_What is expected_
The stretch from the line with "Serine in place of Asn33, with" through the line with "Scientist: In CDR3, Tyr103" in the records below: write it out exactly, and nothing else.

_Records_
========================

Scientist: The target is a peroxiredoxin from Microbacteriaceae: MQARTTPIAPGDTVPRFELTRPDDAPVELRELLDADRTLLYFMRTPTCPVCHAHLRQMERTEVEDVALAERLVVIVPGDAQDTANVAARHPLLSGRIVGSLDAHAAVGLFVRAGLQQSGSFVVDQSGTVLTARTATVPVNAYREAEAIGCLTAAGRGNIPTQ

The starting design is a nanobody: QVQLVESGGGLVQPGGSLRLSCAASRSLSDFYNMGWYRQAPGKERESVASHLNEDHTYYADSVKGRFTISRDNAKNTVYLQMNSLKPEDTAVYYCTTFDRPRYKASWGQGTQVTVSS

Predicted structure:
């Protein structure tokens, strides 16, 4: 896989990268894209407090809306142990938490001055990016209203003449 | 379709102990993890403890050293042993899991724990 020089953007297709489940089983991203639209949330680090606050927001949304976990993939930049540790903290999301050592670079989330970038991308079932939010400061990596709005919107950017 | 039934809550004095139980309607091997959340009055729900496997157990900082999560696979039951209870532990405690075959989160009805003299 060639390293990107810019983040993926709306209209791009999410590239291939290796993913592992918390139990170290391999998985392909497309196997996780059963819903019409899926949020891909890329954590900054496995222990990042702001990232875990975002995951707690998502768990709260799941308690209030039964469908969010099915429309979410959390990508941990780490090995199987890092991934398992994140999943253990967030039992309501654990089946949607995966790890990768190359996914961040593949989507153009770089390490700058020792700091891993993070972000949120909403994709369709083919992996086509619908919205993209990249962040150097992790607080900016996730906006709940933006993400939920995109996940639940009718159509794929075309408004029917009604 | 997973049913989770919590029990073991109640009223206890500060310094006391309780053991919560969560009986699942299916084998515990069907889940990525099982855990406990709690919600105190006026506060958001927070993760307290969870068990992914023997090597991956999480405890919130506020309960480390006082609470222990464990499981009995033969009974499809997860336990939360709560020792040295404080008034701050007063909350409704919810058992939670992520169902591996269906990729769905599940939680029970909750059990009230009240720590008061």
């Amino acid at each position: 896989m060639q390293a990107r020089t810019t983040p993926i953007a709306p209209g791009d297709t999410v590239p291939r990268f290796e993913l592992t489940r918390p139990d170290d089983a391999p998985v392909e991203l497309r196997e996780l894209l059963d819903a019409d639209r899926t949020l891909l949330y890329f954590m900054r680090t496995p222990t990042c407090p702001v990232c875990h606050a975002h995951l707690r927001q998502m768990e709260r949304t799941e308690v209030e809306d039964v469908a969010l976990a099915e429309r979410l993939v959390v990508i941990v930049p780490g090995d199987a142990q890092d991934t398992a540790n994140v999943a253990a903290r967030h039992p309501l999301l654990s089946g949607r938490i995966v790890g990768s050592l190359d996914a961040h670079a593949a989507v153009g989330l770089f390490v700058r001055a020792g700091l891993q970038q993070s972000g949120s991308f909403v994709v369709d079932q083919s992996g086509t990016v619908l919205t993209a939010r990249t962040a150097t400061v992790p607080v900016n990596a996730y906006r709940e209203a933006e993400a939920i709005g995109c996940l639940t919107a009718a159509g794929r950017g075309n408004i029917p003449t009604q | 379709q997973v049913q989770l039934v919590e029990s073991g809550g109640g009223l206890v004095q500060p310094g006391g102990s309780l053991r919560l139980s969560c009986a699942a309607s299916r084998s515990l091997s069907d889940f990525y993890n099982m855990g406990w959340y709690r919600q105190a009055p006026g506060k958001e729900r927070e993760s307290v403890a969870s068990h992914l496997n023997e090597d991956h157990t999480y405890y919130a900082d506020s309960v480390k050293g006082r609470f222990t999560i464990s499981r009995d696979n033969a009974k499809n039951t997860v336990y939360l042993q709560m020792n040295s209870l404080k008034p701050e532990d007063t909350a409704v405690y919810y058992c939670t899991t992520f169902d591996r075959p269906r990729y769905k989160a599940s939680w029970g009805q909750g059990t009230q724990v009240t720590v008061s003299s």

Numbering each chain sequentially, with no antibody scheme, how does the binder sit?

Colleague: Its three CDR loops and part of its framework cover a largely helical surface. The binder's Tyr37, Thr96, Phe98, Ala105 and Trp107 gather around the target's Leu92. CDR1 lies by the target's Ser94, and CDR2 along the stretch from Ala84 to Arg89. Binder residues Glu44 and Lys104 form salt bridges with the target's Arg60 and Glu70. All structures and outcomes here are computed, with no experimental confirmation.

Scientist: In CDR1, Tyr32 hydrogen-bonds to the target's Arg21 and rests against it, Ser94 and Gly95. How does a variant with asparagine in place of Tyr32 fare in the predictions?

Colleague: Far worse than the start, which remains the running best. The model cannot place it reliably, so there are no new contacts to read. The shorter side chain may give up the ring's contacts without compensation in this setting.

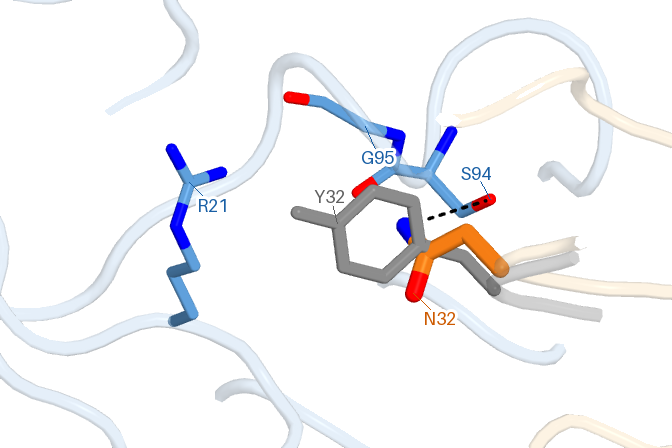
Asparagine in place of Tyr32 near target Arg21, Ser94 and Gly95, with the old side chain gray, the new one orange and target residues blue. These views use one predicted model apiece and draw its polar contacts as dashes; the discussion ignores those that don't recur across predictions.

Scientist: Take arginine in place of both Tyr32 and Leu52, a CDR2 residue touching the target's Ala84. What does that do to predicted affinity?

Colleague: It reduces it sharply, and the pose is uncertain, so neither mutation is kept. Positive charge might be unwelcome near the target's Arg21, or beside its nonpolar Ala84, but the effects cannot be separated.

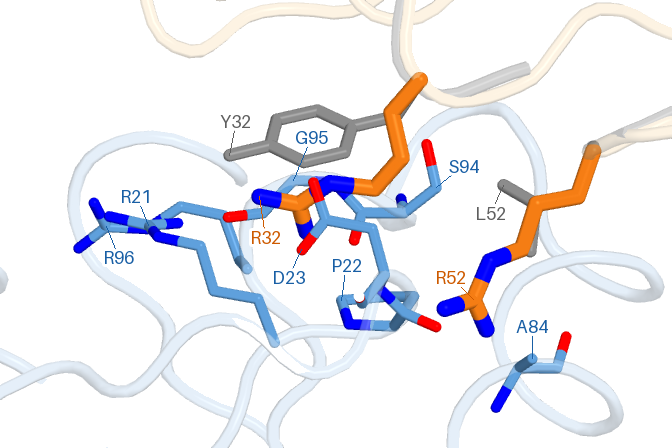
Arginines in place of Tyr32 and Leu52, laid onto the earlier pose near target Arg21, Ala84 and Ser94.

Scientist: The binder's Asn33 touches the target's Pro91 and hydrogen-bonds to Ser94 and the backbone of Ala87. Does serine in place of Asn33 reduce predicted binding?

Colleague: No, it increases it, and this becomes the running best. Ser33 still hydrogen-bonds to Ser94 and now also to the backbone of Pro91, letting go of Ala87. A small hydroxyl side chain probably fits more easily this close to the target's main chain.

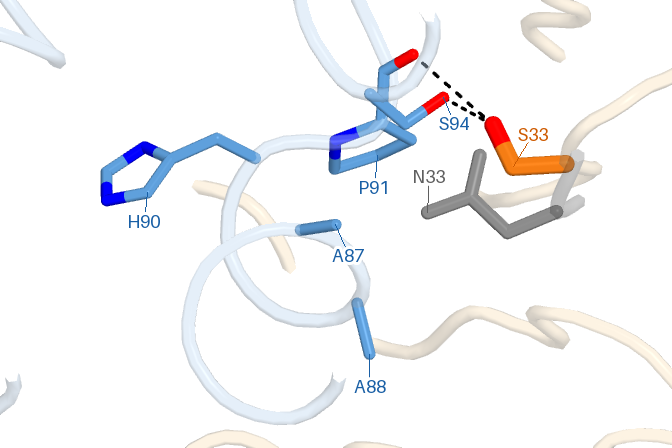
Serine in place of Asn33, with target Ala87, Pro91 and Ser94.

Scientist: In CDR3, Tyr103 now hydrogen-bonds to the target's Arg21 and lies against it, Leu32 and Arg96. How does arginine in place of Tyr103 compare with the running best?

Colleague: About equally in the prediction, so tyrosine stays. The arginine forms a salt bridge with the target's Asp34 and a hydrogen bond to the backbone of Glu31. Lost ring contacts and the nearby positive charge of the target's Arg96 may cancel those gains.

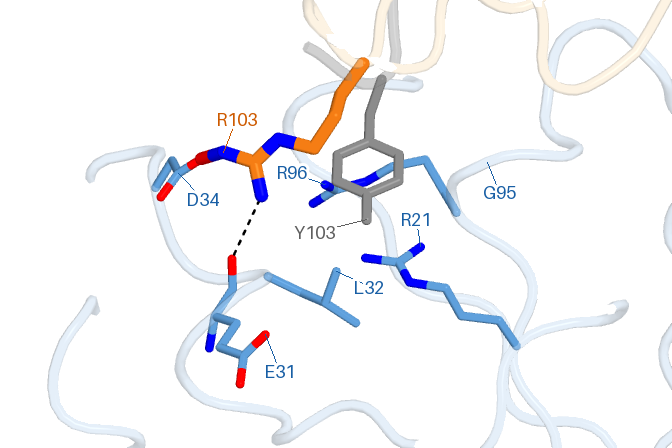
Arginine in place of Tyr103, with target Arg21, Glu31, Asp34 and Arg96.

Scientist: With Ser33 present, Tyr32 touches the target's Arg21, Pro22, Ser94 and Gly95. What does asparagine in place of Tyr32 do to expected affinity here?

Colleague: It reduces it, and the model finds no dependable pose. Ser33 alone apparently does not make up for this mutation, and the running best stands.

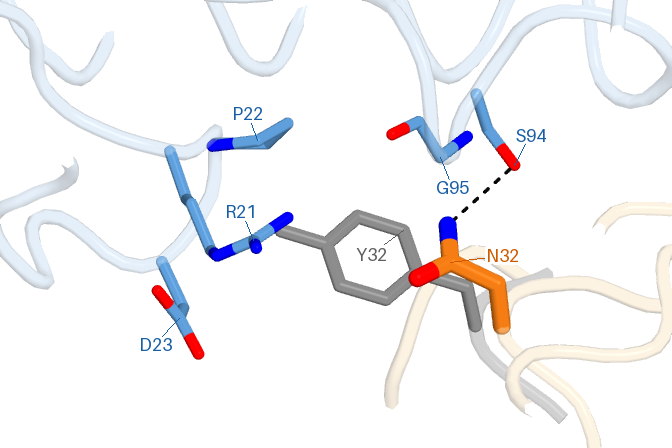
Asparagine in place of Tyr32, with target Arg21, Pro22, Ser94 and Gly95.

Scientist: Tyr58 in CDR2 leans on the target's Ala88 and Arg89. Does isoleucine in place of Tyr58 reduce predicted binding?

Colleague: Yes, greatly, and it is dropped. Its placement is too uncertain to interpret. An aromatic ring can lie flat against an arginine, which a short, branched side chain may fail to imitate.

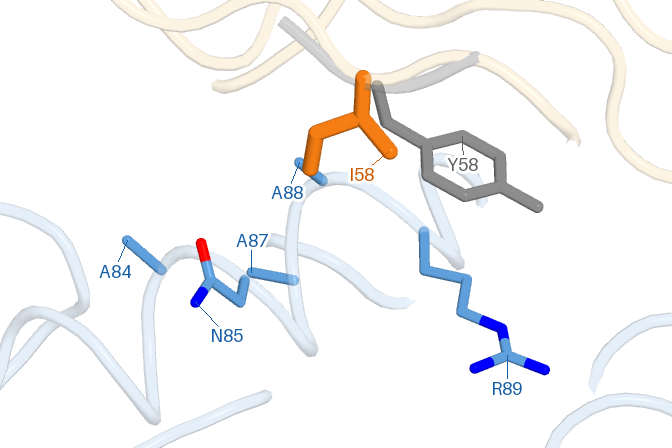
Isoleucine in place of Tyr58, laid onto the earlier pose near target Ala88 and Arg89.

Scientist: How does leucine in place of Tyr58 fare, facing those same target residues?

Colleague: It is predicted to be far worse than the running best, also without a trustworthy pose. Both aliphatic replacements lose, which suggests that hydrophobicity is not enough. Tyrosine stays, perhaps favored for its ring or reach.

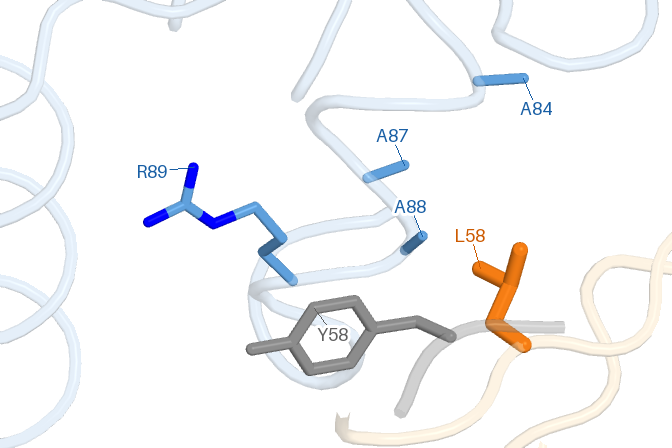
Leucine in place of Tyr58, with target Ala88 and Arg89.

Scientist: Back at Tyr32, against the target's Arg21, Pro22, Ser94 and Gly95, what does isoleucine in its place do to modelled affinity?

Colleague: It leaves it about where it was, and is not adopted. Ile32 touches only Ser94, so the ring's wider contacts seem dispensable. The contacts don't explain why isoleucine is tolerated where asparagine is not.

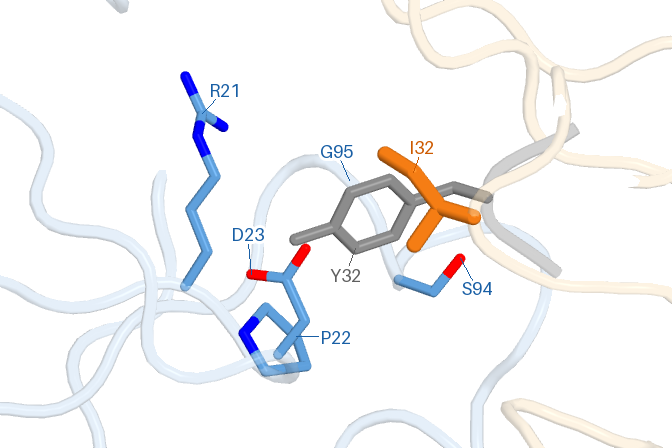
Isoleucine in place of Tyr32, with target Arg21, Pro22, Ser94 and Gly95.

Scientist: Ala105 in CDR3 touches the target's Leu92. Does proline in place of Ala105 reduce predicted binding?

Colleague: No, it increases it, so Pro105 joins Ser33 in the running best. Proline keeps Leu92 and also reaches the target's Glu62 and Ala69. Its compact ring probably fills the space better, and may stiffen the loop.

========================

_Response_
Serine in place of Asn33, with target Ala87, Pro91 and Ser94.

Scientist: In CDR3, Tyr103 now hydrogen-bonds to the target's Arg21 and lies against it, Leu32 and Arg96. How does arginine in place of Tyr103 compare with the running best?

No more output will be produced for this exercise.